**Task goal:** Further down are entries; set down exactly and only the lines from the one with "Candidate 8. K30L, in" up to and including the one with "K30L near target Asn47, Val48 and Ala51.", dropping each picture.

Source data:
=-=-=
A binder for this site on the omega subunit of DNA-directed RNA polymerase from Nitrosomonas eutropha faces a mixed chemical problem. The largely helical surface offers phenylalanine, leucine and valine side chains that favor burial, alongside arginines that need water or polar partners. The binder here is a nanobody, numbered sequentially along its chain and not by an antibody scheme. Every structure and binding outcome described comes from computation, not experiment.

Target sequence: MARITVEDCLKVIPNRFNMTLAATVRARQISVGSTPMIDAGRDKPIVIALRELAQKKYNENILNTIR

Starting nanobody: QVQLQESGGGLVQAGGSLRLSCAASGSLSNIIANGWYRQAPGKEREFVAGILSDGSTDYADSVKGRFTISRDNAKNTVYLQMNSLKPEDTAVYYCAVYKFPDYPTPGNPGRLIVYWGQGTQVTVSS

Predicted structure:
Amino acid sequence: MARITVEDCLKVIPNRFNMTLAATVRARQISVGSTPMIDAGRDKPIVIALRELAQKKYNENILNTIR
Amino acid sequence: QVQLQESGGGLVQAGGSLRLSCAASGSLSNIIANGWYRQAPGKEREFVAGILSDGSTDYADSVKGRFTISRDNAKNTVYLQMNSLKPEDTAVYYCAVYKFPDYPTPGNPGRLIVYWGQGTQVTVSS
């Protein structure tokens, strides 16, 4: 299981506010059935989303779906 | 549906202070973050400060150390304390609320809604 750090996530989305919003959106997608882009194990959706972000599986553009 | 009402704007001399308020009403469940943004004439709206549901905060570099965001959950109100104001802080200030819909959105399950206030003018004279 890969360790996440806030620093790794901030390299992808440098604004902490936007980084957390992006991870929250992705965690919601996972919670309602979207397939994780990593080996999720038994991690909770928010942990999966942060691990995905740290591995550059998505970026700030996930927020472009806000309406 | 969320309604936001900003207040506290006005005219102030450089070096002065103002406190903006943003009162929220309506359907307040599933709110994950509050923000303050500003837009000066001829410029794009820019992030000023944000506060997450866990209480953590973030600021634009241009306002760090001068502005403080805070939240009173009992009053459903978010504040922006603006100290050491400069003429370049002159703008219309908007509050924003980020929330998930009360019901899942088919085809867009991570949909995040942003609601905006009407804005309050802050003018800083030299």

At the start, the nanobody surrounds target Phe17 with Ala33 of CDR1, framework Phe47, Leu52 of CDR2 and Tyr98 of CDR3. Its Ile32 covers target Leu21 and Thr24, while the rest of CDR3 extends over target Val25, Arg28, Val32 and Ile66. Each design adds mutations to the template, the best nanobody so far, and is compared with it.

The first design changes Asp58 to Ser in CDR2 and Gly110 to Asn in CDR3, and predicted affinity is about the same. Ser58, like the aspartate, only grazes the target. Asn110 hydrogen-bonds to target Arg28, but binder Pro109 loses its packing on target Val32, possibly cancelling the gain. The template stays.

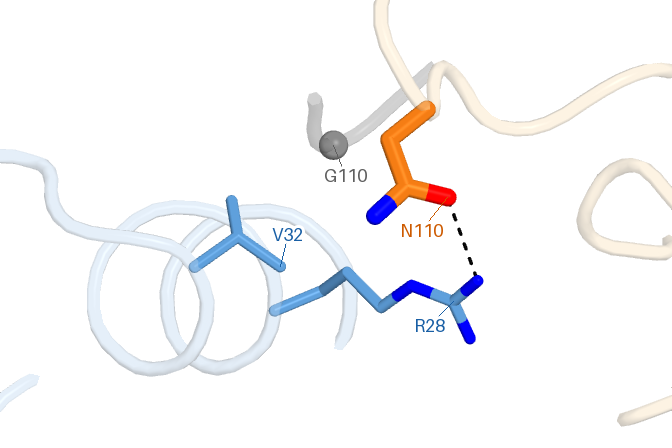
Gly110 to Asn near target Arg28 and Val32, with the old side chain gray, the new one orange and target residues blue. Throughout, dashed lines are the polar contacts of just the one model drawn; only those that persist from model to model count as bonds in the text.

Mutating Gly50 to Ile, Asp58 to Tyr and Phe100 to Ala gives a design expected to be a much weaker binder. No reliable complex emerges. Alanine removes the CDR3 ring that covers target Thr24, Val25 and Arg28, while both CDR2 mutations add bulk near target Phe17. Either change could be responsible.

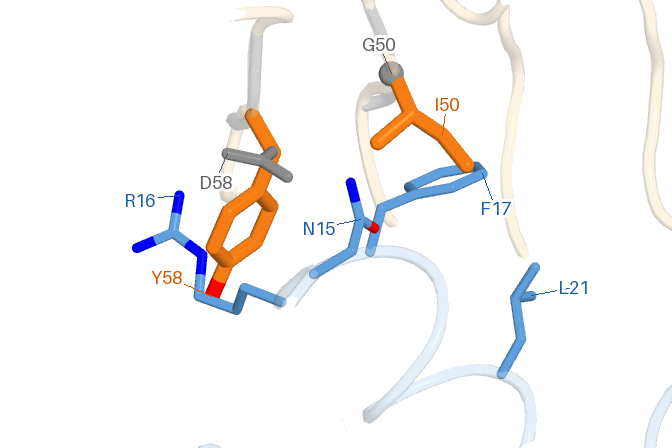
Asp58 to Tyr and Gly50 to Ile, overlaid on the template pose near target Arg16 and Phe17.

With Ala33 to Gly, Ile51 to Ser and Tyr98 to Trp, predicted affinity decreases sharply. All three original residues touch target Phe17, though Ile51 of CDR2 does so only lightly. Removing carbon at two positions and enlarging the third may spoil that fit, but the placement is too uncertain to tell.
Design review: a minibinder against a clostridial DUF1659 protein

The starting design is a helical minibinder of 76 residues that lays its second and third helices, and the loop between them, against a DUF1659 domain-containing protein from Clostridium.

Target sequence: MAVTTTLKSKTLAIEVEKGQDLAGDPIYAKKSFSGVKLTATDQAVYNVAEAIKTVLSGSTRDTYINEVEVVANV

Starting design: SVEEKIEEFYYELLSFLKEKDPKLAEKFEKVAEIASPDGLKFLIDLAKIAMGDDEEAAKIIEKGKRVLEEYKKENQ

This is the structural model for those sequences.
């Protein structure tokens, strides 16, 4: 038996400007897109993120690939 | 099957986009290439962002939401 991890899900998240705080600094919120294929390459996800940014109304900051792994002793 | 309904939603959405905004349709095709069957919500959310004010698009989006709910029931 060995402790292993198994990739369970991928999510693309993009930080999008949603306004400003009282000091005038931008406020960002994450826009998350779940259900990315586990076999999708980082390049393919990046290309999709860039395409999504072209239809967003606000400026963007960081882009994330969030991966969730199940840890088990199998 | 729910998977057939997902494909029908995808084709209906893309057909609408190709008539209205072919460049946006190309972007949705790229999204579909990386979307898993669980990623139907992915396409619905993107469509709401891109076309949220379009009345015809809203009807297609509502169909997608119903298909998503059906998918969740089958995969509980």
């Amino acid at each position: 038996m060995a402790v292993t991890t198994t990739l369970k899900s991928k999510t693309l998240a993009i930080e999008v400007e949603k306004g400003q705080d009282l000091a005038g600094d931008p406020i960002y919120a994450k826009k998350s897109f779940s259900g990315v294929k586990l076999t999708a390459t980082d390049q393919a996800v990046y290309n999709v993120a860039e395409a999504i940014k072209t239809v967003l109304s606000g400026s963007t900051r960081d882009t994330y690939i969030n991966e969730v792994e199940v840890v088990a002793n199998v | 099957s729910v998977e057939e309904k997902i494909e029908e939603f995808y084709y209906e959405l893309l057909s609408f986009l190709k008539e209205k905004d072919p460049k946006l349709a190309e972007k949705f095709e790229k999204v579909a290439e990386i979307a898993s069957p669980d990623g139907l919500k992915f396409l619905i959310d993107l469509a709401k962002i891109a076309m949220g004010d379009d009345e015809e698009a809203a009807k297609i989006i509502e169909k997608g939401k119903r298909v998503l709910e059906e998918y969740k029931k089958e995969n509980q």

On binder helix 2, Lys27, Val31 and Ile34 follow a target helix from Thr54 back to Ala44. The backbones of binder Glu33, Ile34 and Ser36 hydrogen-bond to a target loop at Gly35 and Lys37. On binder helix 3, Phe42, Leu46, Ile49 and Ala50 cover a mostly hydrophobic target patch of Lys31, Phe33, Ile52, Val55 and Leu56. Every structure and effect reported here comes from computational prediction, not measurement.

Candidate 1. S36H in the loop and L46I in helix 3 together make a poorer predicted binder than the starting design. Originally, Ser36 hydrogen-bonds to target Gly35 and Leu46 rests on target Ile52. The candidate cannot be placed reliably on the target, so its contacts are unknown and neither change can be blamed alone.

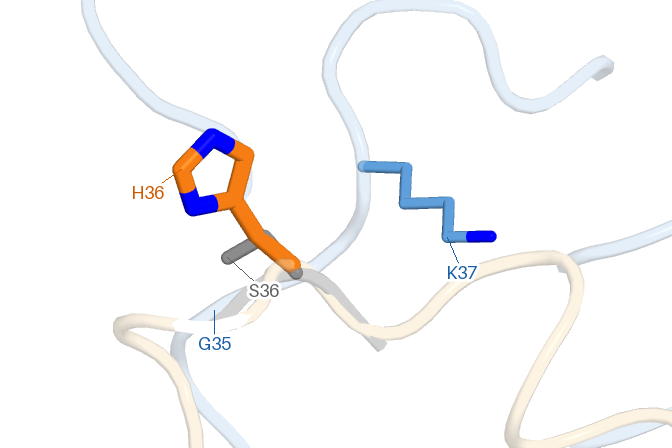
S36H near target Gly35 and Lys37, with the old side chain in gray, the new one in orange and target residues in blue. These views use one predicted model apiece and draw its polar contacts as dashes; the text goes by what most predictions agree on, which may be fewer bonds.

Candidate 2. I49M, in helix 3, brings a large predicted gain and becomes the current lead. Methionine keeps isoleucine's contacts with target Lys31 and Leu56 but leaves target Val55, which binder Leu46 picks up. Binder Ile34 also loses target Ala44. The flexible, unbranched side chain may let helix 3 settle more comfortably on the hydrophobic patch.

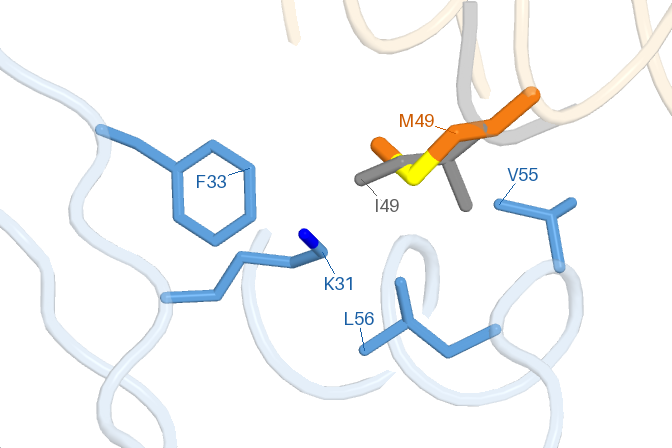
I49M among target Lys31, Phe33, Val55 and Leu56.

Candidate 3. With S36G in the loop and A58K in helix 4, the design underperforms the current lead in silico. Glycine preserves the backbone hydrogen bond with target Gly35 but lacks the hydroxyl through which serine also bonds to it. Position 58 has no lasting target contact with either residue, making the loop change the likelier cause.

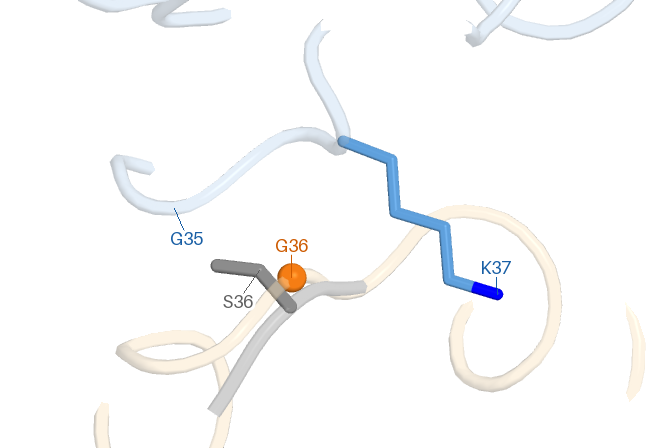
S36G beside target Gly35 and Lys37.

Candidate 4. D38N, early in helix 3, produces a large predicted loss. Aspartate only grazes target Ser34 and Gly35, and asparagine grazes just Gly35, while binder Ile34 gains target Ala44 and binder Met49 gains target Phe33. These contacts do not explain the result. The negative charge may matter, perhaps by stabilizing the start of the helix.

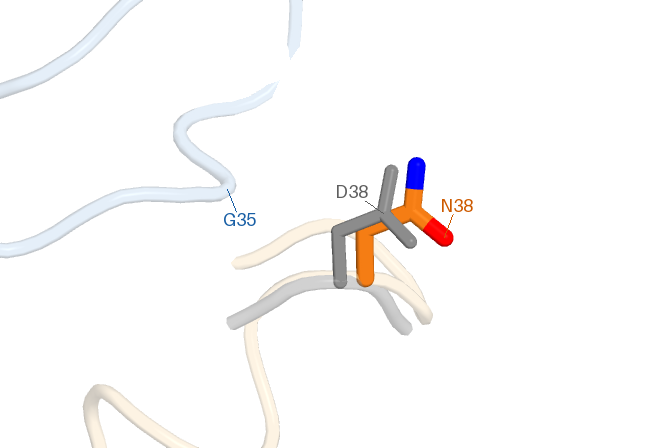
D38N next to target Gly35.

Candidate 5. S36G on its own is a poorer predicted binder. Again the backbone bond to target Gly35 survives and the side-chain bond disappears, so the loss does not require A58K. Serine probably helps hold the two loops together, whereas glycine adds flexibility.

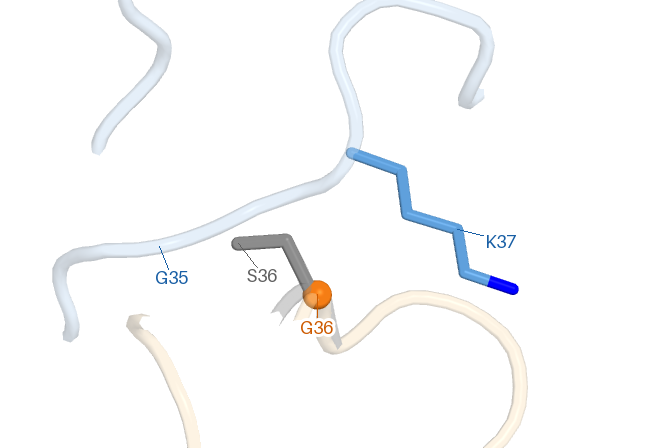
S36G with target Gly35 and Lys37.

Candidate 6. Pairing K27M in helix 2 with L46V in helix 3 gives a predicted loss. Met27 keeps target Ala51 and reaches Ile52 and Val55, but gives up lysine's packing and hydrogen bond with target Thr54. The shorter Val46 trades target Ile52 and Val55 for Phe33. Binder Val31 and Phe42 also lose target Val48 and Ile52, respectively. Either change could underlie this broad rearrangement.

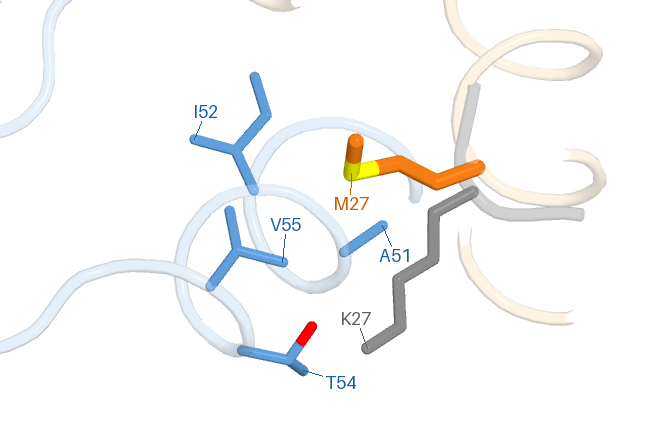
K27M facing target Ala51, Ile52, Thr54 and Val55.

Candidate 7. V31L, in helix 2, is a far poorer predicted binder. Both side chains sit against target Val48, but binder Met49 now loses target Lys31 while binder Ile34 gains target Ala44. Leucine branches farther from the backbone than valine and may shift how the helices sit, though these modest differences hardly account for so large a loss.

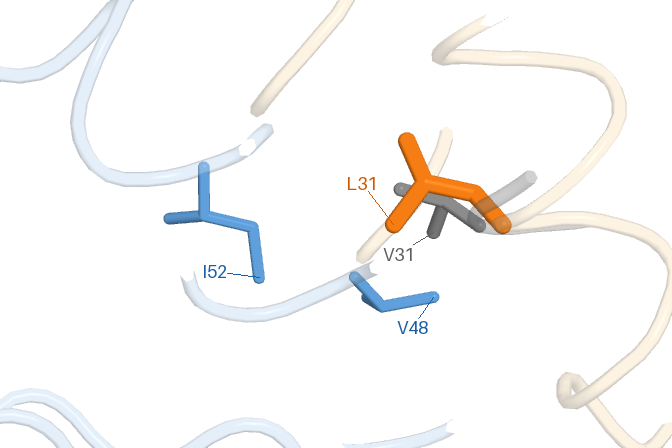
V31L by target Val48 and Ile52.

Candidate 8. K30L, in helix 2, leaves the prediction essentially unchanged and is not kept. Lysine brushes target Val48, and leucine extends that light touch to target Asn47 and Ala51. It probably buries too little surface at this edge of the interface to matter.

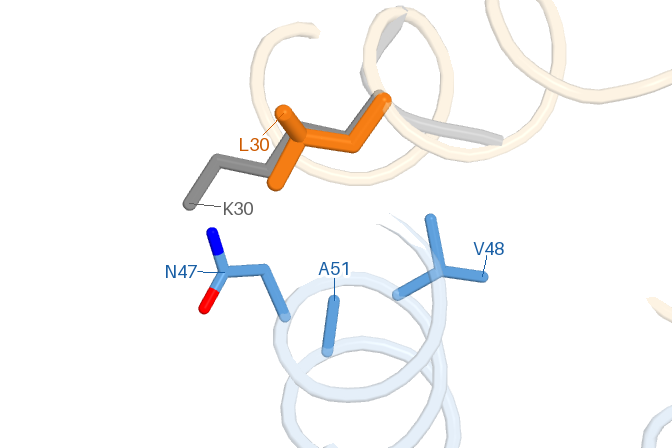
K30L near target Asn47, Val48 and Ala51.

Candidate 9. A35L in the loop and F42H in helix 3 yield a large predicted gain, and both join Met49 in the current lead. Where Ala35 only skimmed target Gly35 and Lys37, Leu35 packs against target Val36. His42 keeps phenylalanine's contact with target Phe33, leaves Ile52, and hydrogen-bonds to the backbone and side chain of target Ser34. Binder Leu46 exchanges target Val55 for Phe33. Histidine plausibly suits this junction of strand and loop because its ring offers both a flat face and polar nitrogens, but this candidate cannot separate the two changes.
=-=-=
**Your response:**
Candidate 8. K30L, in helix 2, leaves the prediction essentially unchanged and is not kept. Lysine brushes target Val48, and leucine extends that light touch to target Asn47 and Ala51. It probably buries too little surface at this edge of the interface to matter.

K30L near target Asn47, Val48 and Ala51.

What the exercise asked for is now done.